BUSINESS AND HUMAN RIGHTS 2013 : THE IMPLEMENTATION OF THE UN GUIDING PRINCIPLES ON BUSINESS AND HUMAN RIGHTS IN SPAIN
Call For Papers
CALL FOR PAPERS: THE IMPLEMENTATION OF THE UN GUIDING PRINCIPLES ON BUSINESS AND HUMAN RIGHTS IN SPAIN
The Research Project DER 2010-18780 “The Responsibility of Spanish Transnational Corporations in the field of Human Rights: towards a framework of public policies” and the Research Action DER 2011-16006-E, under the coordination of Dr. Carmen Márquez Carrasco, Professor of Public International Law and International Relations at the University of Seville are calling for papers for its international conference on 4, 5 and 6 November 2013 at the Law School of the University of Seville (Spain). Following the overarching theme of the conference The implementation of the United Nations Guiding Principles on business and human rights in Spain we invite papers addressing contemporary issues in the field of business and human rights which consider challenges in the domestic implementation of the global standards in this context.
Call for papers for workshop and publication on The Implementation of the UN Guiding Principles on Business and Human Rights in Spain
4 to 6 November 2013, University of Seville (Spain), Law School
Website of the conference: http://www.congresoempresasddhh.com/
Deadline for submissions of abstracts: 31 July 2013
Recent years have witnessed the crystallization of the social expectation that business corporations, and transnational companies in particular, bear the responsibility to respect the human rights of the individuals and communities that may be adversely affected by their operations and/or value chains.
The adoption of the UN Global Compact, ensued by the process leading towards the endorsement by the Human Rights Council of the Protect, Respect and Remedy United Nations Framework and the UN Guiding Principles on Business and Human Rights, have contributed to clarifying the scope of corporate responsibility to respect human rights, and its interaction with the State’s duty to protect those rights. The UN Guiding Principles reflect the up to date most authoritative expression of the existing international consensus on this issue-area, as reflected in the overall support to the principles by States, companies and international civil society actors at large. Moreover, the conceptual framework “Protect, Respect and Remedy” has contributed to a rapid development of international normative and policy standards, as illustrated by the revised ODCE Guidelines on Multinational Corporations; the revised IFC Sustainability Framework, or the ISO 26000 (Social Responsibility) Norm, among many others.
The UN Framework and Guiding Principles on Business and Human Rights are not a point of arrival, but a point of departure for future developments. In particular the UN framework does not provide an international implementation nor a simple monitoring mechanism. Companies cannot be forced to follow the principles, only encouraged to do so; it rests mainly on their willingness; the only way to go beyond voluntarism is for domestic law to step in. The Framework and Guiding Principles set an agenda for action that simultaneously requires the revision of State legislative and policy frameworks; the establishment or improvement of companies’ human rights policies and due diligence mechanisms, and the opening of new avenues for dialogue and accountability involving duty-bearers, rights-holders, and other stakeholders. In unfolding this complex agenda, there is a pressing need for both academic reflection and policy innovation.

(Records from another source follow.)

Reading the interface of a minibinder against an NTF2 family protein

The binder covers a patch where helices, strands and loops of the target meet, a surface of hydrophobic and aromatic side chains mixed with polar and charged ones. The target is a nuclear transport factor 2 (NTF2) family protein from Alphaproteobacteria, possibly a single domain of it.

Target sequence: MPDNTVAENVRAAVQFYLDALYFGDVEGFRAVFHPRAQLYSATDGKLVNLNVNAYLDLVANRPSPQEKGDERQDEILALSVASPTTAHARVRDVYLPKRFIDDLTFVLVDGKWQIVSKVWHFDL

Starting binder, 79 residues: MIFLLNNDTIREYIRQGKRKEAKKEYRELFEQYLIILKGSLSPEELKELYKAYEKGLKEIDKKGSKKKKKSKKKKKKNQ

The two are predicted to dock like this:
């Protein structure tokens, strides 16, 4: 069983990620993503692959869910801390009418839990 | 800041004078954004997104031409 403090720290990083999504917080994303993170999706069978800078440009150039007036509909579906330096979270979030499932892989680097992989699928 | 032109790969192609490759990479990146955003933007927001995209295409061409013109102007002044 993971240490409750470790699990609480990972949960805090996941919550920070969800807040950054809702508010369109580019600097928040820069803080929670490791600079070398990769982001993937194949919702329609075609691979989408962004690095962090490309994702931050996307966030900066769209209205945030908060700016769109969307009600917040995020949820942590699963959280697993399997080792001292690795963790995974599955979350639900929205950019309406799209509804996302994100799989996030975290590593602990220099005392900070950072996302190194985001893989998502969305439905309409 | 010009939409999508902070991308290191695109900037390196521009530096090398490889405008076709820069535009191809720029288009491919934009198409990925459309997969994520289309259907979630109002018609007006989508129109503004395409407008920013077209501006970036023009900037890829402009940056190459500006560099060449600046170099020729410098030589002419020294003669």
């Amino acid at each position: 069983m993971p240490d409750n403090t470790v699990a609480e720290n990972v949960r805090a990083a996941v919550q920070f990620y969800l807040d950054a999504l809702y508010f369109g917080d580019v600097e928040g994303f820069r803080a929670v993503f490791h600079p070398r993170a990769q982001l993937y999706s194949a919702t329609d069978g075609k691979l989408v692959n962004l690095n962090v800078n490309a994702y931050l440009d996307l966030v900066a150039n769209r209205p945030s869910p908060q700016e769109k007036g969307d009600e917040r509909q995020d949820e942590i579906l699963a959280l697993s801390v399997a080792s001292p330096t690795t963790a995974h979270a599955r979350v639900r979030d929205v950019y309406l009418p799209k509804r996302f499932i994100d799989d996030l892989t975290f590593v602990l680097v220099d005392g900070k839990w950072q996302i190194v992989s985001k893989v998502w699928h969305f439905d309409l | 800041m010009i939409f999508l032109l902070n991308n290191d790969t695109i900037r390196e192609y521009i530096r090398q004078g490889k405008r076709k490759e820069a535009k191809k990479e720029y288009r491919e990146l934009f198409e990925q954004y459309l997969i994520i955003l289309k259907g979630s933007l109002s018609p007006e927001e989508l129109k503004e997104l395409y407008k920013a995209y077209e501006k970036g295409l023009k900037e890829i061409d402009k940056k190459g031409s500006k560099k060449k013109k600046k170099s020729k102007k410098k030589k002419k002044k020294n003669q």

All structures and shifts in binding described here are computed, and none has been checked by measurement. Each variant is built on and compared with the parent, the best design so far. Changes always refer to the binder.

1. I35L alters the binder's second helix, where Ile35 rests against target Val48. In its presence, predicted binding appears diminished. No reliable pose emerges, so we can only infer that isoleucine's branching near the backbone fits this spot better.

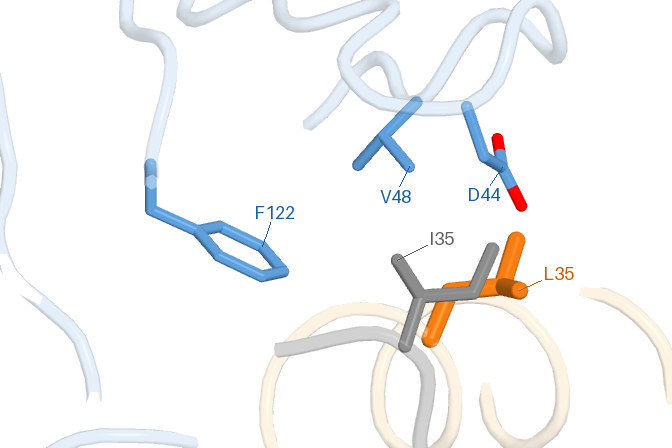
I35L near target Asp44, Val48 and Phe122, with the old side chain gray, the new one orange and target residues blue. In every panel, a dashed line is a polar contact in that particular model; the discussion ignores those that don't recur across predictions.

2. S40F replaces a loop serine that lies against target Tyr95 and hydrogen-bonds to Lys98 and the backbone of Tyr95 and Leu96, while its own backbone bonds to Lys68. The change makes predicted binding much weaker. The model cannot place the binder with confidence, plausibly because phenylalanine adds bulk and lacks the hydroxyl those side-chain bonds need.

The expansion of the Spanish foreign direct investment sector in recent decades and the ever-growing overseas presence of Spanish transnational companies has been coupled to increased civil society concern and pressure derived from the adverse human rights impact derived from these companies’ operations. Allegations of human rights violations have been particularly significant in relation to extractive industries and renewable energies in Latin America, including in relation to the rights of indigenous peoples. Yet, despite some important CSR initiatives in the past, the business and human rights agenda in Spain remains mostly uncharted.

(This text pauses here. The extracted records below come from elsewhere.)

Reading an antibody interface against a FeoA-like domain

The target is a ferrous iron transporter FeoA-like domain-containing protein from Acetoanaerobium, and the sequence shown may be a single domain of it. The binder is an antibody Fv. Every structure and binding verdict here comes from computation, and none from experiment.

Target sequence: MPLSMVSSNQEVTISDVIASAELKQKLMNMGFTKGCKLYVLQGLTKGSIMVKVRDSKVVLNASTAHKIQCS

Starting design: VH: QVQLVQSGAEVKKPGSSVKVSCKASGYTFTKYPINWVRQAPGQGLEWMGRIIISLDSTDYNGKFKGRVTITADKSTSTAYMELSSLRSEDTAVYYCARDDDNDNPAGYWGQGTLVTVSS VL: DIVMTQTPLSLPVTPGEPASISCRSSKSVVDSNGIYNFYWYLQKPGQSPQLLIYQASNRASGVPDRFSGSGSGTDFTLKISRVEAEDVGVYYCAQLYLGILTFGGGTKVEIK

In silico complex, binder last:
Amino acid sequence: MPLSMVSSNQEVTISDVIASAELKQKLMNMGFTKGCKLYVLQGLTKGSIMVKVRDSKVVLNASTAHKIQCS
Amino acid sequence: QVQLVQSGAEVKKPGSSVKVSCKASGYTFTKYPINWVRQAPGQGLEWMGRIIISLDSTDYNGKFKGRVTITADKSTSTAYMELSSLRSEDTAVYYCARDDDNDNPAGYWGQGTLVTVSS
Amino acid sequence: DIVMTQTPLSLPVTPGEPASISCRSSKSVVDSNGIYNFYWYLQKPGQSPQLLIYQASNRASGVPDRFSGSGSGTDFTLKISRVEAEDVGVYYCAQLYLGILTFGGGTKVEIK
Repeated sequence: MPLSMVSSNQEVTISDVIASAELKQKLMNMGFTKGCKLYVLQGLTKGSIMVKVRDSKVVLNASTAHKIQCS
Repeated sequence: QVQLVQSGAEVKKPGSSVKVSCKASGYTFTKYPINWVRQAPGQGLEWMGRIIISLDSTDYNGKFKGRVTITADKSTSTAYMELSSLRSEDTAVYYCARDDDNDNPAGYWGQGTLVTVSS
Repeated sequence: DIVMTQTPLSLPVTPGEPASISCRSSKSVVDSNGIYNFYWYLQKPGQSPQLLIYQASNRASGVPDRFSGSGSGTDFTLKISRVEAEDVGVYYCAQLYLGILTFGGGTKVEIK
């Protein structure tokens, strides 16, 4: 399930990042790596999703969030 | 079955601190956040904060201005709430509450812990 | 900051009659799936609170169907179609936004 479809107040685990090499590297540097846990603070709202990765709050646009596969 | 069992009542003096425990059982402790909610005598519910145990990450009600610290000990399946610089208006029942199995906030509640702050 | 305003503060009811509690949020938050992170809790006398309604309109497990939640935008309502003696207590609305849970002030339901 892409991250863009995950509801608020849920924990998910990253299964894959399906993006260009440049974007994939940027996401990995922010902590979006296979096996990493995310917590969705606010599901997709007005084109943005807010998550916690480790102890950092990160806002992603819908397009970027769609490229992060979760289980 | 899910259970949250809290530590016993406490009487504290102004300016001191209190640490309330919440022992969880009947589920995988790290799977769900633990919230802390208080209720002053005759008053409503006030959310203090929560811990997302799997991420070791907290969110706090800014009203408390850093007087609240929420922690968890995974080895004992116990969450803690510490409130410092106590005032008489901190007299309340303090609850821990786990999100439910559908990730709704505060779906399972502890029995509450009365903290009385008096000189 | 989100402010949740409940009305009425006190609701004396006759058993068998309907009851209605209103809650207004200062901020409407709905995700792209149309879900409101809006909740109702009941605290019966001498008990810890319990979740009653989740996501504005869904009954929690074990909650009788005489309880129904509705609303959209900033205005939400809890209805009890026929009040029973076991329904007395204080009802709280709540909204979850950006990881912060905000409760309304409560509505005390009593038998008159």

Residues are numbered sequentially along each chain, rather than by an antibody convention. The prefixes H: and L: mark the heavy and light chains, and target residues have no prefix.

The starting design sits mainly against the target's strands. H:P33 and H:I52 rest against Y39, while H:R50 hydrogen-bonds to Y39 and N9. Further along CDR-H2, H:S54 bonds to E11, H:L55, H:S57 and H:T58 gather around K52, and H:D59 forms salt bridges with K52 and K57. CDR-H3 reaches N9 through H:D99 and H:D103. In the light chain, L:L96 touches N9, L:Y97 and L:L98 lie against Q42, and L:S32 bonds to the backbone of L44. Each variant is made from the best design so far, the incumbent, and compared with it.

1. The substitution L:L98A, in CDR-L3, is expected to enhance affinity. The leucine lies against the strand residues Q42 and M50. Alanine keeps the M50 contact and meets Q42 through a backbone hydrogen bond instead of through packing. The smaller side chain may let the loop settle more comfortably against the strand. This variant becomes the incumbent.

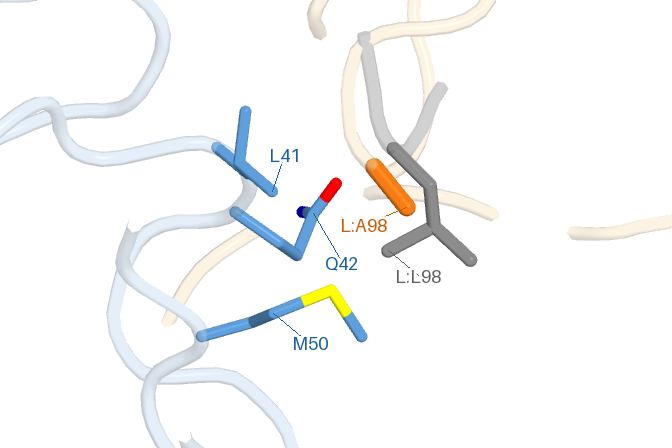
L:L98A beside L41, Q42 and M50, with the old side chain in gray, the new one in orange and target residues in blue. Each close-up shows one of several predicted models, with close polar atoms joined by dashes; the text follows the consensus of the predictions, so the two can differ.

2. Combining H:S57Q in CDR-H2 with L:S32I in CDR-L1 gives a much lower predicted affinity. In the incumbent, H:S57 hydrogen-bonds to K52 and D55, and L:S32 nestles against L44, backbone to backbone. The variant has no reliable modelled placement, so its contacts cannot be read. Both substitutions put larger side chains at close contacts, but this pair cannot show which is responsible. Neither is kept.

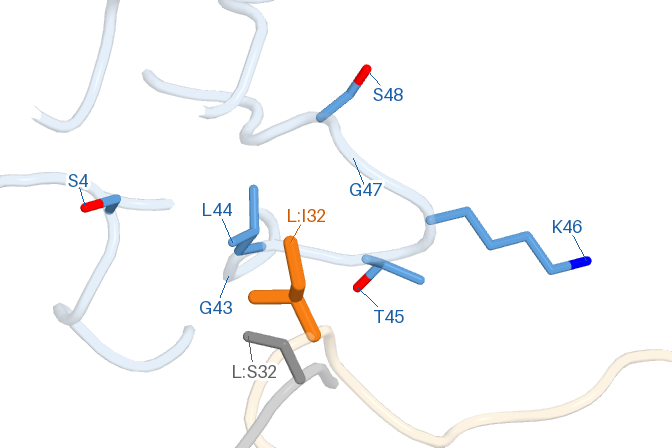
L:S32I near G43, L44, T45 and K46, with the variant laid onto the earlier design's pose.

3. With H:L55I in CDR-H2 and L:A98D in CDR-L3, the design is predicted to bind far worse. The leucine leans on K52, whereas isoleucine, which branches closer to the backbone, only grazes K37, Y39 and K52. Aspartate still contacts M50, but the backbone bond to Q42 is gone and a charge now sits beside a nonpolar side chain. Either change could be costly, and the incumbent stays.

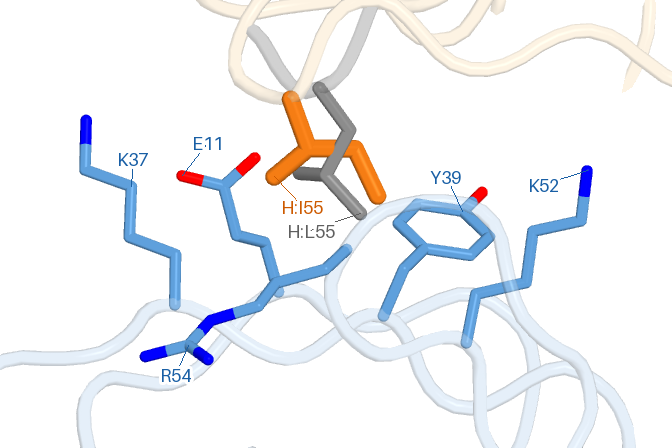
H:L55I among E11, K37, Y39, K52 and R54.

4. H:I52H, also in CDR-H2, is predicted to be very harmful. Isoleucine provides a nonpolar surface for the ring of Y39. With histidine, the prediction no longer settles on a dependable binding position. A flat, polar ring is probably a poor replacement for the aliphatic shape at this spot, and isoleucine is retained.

The conference aims at identifying the implications of implementing the UN Guiding Principles on Business and Human Rights for the Spanish policy and legal framework.
The Conference welcomes the submission and presentation of papers falling within its five thematic lines. Following the overarching theme of the conference papers may consider (but are not limited to) the following topics:
- The interaction between the different instruments and standards on business and human rights
- Due diligence mechanisms of companies in human rights
- EU Implementation of the Guiding Principles
- National implementation of the Ruggie framework and Guiding Principles, with special consideration for the Spanish Action Plan and process
- Judicial and non judicial remedies
- The application of the Guiding Principles in conflict or high risk situations
- The application of the Guiding Principles in relation to vulnerable persons and groups
Submission of papers
- Abstracts/paper proposals of approximately 200 words should be sent to Prof. Dr. Carmen Márquez Carrasco, firstname.lastname@example.org by 31 July 2013.
- Papers will be subject to peer review by members of the Scientific Committee of the Conference. Within ten days of your submission the Committee will inform you if your paper proposal has been accepted.
- The selected papers will be considered for presentation at the conference and for publication in an edited volume together with the papers of the panelists.
- For further information of the submissions, please consult http://www.congresoempresasddhh.com/.
- Deadline for submission of abstracts: September 1, 2013.
- Deadline for submission of papers: September 30, 2013.